Transporte adaptado, acessibilidade, calçadas adequadas, ônibus mais fáceis de entrar, instituições de educação e de saúde. Tudo isso precisa ser redefinido, segundo o geógrafo Alexandre Queiroz, que aponta que Fortaleza não é amigável ao idoso. “A cidade teve evoluções, mas sempre são conquistas que estão em perigo”, pondera.

“Temos essa conquista da abertura a uma mobilidade mais saudável, mais segura, que foi um avanço que incluiu uso cada vez maior da bicicleta. Mas, ao mesmo tempo, o transporte coletivo de massa tem perdido usuários”, destaca, pontuando que já deveríamos ter avançado no transporte sobre trilhos. “Infelizmente estamos a anos luz disso.”

Em relação ao meio ambiente, à questão da situação de emergência climática, ainda temos que lutar para garantir que um espaço não seja transformado em prédio. Há um debate, há uma luta, mas tudo isso ainda é muito duro, as coisas são muito lentas até que você convença as pessoas, o mercado, as empresas, os políticos.
Alexandre Queiroz
Geógrafo, professor UFC e membro da Rede Observatório das Metrópoles

E se em alguns bairros os idosos são mais numerosos, em outros a população ainda é mais jovem.

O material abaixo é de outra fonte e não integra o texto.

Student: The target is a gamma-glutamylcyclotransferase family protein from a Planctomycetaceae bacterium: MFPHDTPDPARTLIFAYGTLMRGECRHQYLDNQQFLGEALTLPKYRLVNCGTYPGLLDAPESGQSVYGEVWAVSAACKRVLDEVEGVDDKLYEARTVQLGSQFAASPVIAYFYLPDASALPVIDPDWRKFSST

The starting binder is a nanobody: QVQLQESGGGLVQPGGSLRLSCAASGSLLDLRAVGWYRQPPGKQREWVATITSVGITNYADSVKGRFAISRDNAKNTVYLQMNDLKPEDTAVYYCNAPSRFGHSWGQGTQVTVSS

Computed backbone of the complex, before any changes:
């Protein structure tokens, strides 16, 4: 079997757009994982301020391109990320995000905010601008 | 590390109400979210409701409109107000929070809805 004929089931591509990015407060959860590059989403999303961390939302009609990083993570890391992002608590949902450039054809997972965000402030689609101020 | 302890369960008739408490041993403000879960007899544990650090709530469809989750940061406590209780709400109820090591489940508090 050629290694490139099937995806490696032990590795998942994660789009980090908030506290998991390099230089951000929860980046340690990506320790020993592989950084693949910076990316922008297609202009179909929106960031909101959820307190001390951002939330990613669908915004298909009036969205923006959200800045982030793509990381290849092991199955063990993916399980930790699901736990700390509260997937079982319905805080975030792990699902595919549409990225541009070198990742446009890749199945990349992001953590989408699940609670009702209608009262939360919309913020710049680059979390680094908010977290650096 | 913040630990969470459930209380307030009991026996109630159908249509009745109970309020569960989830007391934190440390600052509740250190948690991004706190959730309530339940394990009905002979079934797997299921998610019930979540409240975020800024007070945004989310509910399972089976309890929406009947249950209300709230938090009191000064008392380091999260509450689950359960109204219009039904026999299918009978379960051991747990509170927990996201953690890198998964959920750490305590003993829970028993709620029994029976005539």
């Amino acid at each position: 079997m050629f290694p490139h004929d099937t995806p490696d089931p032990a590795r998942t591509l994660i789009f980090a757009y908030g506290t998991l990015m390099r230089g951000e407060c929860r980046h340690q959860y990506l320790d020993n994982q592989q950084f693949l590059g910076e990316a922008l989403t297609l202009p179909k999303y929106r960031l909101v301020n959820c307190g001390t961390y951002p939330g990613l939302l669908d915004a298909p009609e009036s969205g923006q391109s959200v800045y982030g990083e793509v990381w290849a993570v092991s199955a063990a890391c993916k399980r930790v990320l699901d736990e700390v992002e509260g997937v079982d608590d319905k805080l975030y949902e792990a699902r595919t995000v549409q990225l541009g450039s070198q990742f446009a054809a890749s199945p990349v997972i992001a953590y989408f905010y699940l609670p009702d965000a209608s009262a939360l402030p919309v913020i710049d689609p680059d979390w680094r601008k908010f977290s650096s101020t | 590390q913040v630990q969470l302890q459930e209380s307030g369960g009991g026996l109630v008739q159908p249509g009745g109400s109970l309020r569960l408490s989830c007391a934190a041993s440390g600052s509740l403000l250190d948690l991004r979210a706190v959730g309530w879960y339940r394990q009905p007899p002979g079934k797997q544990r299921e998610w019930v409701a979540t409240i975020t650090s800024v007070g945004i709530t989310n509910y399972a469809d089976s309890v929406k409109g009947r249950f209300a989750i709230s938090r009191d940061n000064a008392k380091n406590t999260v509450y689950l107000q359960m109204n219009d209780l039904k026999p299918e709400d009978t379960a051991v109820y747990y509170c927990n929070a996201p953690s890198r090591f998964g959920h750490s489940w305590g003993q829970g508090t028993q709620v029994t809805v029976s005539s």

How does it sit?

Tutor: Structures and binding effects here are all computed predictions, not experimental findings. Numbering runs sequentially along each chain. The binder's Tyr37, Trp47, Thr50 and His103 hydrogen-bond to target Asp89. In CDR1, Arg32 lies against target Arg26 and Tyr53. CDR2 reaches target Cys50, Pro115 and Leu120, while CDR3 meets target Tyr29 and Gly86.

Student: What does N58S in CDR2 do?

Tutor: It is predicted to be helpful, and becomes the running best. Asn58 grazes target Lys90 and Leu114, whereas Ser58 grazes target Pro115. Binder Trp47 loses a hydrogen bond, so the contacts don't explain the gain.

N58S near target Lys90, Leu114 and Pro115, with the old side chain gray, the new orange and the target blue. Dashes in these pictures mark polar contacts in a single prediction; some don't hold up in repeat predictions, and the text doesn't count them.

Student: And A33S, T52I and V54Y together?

Análises do professor Alexandre Queiroz sobre a pirâmide etária do Grande Bom Jardim, na região sudoeste de Fortaleza, mostram uma redução expressiva de homens jovens em relação às mulheres.

“Às vezes, os homens acabam saindo de casa para migrar, para buscar outros lugares de moradia, mas também tem a questão da violência”, avalia. É com esse cenário que o professor chama atenção para o “atacado da morte” e para a perda de jovens para as facções criminosas.

Esse é mais um desafio que Fortaleza — e não só ela — precisa enfrentar. Caso contrário, corre o risco de que sejam criadas “mini cidades isoladas”, em que uma tem medo de “invasores”. “Então, tem que olhar para um lado, para o outro, sempre achando que tem que ter mais e mais segurança porque tem mais e mais medo”.

“A cidade é um produto coletivo, seus problemas sempre serão de responsabilidade coletiva. Se não houver essa noção de coletividade, de alteridade, os problemas só serão mitigados ou colocados para debaixo do tapete. (...) Às vezes, a gente tem que ceder. É um amadurecimento civilizatório de qualquer sociedade que vive numa grande aglomeração. Temos que calibrar nossa capacidade de convivência, de respeito nas várias dimensões”, finaliza o pesquisador.